• Exercise goal: When a line of the records contains "this", copy it.

• Data items:
+ + + +
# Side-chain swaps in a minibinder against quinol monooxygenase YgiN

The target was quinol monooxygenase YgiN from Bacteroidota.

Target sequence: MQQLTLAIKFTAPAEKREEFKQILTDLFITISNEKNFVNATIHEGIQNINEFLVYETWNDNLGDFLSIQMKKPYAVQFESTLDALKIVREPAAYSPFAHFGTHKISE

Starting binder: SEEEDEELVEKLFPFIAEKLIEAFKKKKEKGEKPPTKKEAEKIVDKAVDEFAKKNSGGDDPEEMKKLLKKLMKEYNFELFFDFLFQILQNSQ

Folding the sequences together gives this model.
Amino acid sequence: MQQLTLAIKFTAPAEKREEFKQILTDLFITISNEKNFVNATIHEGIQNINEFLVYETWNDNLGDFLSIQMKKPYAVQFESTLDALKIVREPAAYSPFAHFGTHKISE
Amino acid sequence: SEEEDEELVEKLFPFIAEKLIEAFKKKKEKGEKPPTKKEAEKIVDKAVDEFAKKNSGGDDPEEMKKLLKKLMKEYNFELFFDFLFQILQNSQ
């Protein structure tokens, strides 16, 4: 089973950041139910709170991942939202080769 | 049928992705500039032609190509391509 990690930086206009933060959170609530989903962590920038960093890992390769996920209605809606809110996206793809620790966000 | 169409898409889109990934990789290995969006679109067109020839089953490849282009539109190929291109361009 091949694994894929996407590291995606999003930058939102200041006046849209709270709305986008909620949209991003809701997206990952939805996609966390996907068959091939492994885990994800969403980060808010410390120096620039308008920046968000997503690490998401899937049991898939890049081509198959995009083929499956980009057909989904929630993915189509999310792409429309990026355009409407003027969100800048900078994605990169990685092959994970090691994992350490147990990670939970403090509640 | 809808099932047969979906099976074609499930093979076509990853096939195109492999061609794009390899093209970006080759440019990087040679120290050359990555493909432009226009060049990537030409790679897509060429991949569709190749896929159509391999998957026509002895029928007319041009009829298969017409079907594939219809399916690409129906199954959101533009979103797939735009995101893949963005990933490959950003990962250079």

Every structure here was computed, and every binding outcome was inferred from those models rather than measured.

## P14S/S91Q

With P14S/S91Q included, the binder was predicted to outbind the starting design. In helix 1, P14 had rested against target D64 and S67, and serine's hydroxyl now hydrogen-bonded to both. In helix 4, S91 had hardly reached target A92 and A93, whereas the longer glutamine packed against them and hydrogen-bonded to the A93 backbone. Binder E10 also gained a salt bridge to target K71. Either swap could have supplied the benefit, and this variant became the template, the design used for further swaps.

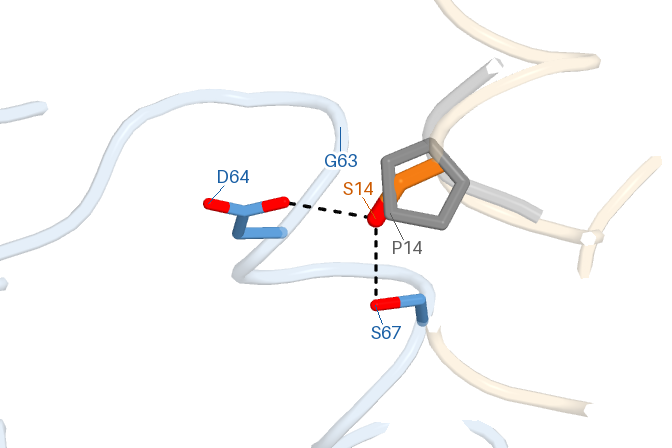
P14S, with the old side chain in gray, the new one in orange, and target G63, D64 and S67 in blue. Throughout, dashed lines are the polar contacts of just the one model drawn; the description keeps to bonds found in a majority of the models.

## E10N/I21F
+ + + +
• Output of the task:
Folding the sequences together gives this model.
With P14S/S91Q included, the binder was predicted to outbind the starting design. In helix 1, P14 had rested against target D64 and S67, and serine's hydroxyl now hydrogen-bonded to both. In helix 4, S91 had hardly reached target A92 and A93, whereas the longer glutamine packed against them and hydrogen-bonded to the A93 backbone. Binder E10 also gained a salt bridge to target K71. Either swap could have supplied the benefit, and this variant became the template, the design used for further swaps.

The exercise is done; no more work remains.